Without the pictures, restate all of the data below word for word.

##### PROVIDED ENTRIES #####

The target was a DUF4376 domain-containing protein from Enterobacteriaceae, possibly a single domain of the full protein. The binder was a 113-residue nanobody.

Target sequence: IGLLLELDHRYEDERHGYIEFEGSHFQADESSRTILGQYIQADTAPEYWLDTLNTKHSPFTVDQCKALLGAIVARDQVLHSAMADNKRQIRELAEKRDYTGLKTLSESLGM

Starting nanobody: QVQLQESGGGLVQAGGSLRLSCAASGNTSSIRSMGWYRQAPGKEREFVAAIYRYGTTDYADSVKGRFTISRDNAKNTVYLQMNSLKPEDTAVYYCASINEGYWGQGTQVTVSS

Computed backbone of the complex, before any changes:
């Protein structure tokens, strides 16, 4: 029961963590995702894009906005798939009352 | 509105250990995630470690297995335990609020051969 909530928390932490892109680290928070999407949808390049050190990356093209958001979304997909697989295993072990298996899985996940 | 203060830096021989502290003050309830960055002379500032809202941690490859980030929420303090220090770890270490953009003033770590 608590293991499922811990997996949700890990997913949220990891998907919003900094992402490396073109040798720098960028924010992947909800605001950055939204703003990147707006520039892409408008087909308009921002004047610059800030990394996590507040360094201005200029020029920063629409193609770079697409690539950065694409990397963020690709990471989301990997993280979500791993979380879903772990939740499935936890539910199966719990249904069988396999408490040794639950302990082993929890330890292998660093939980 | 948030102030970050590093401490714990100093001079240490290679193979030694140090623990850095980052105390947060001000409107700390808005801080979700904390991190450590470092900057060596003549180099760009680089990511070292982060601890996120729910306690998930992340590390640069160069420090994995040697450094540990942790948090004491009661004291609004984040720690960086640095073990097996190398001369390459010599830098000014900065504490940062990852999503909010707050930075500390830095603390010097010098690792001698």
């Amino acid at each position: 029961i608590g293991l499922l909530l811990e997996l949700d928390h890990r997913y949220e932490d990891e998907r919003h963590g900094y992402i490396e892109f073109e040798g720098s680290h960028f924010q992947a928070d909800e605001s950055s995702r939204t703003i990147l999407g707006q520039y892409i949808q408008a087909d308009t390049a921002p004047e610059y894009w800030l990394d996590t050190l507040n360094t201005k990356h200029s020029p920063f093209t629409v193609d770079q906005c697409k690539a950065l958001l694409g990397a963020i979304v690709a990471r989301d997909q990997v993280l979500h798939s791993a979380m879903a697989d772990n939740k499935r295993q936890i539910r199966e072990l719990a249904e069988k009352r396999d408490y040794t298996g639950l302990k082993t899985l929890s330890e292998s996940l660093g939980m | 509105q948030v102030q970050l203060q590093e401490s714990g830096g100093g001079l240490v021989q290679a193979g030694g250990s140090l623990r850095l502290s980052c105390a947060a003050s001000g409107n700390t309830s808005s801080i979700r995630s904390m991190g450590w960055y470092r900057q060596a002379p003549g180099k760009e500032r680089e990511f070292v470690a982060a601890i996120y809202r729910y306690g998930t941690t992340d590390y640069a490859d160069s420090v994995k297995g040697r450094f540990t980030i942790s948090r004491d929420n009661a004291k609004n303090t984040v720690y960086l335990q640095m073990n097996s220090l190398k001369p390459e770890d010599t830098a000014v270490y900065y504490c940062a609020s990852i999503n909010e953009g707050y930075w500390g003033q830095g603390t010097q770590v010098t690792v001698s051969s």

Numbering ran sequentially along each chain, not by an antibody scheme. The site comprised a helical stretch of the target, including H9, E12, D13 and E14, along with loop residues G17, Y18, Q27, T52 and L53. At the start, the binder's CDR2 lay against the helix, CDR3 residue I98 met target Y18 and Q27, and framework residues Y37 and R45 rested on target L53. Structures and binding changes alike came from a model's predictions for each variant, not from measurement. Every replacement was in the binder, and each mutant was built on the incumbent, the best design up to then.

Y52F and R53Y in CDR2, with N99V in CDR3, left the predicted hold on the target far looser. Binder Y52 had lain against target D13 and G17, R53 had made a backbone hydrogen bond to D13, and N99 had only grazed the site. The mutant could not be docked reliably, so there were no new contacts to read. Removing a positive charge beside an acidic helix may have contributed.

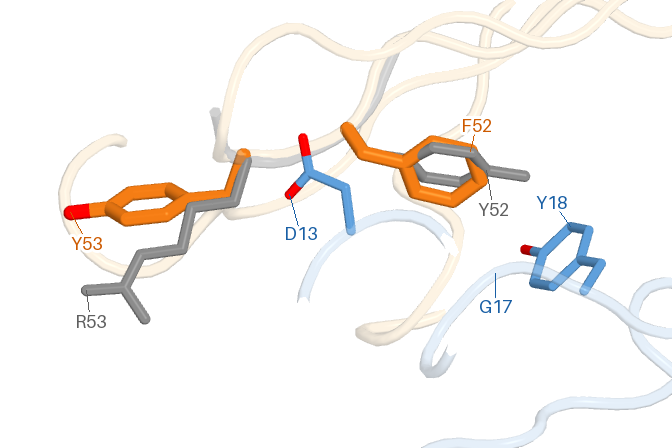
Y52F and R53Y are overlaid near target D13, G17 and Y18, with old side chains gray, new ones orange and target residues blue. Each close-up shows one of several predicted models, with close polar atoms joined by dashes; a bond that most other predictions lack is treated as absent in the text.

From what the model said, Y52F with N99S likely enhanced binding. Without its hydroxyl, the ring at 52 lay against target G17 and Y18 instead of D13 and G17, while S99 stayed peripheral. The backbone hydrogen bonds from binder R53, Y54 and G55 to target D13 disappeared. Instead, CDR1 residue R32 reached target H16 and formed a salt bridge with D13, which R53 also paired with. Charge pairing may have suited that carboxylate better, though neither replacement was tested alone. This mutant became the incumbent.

#####

## FINAL ANSWER:
The target was a DUF4376 domain-containing protein from Enterobacteriaceae, possibly a single domain of the full protein. The binder was a 113-residue nanobody.

Target sequence: IGLLLELDHRYEDERHGYIEFEGSHFQADESSRTILGQYIQADTAPEYWLDTLNTKHSPFTVDQCKALLGAIVARDQVLHSAMADNKRQIRELAEKRDYTGLKTLSESLGM

Starting nanobody: QVQLQESGGGLVQAGGSLRLSCAASGNTSSIRSMGWYRQAPGKEREFVAAIYRYGTTDYADSVKGRFTISRDNAKNTVYLQMNSLKPEDTAVYYCASINEGYWGQGTQVTVSS

Computed backbone of the complex, before any changes:
């Protein structure tokens, strides 16, 4: 029961963590995702894009906005798939009352 | 509105250990995630470690297995335990609020051969 909530928390932490892109680290928070999407949808390049050190990356093209958001979304997909697989295993072990298996899985996940 | 203060830096021989502290003050309830960055002379500032809202941690490859980030929420303090220090770890270490953009003033770590 608590293991499922811990997996949700890990997913949220990891998907919003900094992402490396073109040798720098960028924010992947909800605001950055939204703003990147707006520039892409408008087909308009921002004047610059800030990394996590507040360094201005200029020029920063629409193609770079697409690539950065694409990397963020690709990471989301990997993280979500791993979380879903772990939740499935936890539910199966719990249904069988396999408490040794639950302990082993929890330890292998660093939980 | 948030102030970050590093401490714990100093001079240490290679193979030694140090623990850095980052105390947060001000409107700390808005801080979700904390991190450590470092900057060596003549180099760009680089990511070292982060601890996120729910306690998930992340590390640069160069420090994995040697450094540990942790948090004491009661004291609004984040720690960086640095073990097996190398001369390459010599830098000014900065504490940062990852999503909010707050930075500390830095603390010097010098690792001698």
């Amino acid at each position: 029961i608590g293991l499922l909530l811990e997996l949700d928390h890990r997913y949220e932490d990891e998907r919003h963590g900094y992402i490396e892109f073109e040798g720098s680290h960028f924010q992947a928070d909800e605001s950055s995702r939204t703003i990147l999407g707006q520039y892409i949808q408008a087909d308009t390049a921002p004047e610059y894009w800030l990394d996590t050190l507040n360094t201005k990356h200029s020029p920063f093209t629409v193609d770079q906005c697409k690539a950065l958001l694409g990397a963020i979304v690709a990471r989301d997909q990997v993280l979500h798939s791993a979380m879903a697989d772990n939740k499935r295993q936890i539910r199966e072990l719990a249904e069988k009352r396999d408490y040794t298996g639950l302990k082993t899985l929890s330890e292998s996940l660093g939980m | 509105q948030v102030q970050l203060q590093e401490s714990g830096g100093g001079l240490v021989q290679a193979g030694g250990s140090l623990r850095l502290s980052c105390a947060a003050s001000g409107n700390t309830s808005s801080i979700r995630s904390m991190g450590w960055y470092r900057q060596a002379p003549g180099k760009e500032r680089e990511f070292v470690a982060a601890i996120y809202r729910y306690g998930t941690t992340d590390y640069a490859d160069s420090v994995k297995g040697r450094f540990t980030i942790s948090r004491d929420n009661a004291k609004n303090t984040v720690y960086l335990q640095m073990n097996s220090l190398k001369p390459e770890d010599t830098a000014v270490y900065y504490c940062a609020s990852i999503n909010e953009g707050y930075w500390g003033q830095g603390t010097q770590v010098t690792v001698s051969s």

Numbering ran sequentially along each chain, not by an antibody scheme. The site comprised a helical stretch of the target, including H9, E12, D13 and E14, along with loop residues G17, Y18, Q27, T52 and L53. At the start, the binder's CDR2 lay against the helix, CDR3 residue I98 met target Y18 and Q27, and framework residues Y37 and R45 rested on target L53. Structures and binding changes alike came from a model's predictions for each variant, not from measurement. Every replacement was in the binder, and each mutant was built on the incumbent, the best design up to then.

Y52F and R53Y in CDR2, with N99V in CDR3, left the predicted hold on the target far looser. Binder Y52 had lain against target D13 and G17, R53 had made a backbone hydrogen bond to D13, and N99 had only grazed the site. The mutant could not be docked reliably, so there were no new contacts to read. Removing a positive charge beside an acidic helix may have contributed.

Y52F and R53Y are overlaid near target D13, G17 and Y18, with old side chains gray, new ones orange and target residues blue. Each close-up shows one of several predicted models, with close polar atoms joined by dashes; a bond that most other predictions lack is treated as absent in the text.

From what the model said, Y52F with N99S likely enhanced binding. Without its hydroxyl, the ring at 52 lay against target G17 and Y18 instead of D13 and G17, while S99 stayed peripheral. The backbone hydrogen bonds from binder R53, Y54 and G55 to target D13 disappeared. Instead, CDR1 residue R32 reached target H16 and formed a salt bridge with D13, which R53 also paired with. Charge pairing may have suited that carboxylate better, though neither replacement was tested alone. This mutant became the incumbent.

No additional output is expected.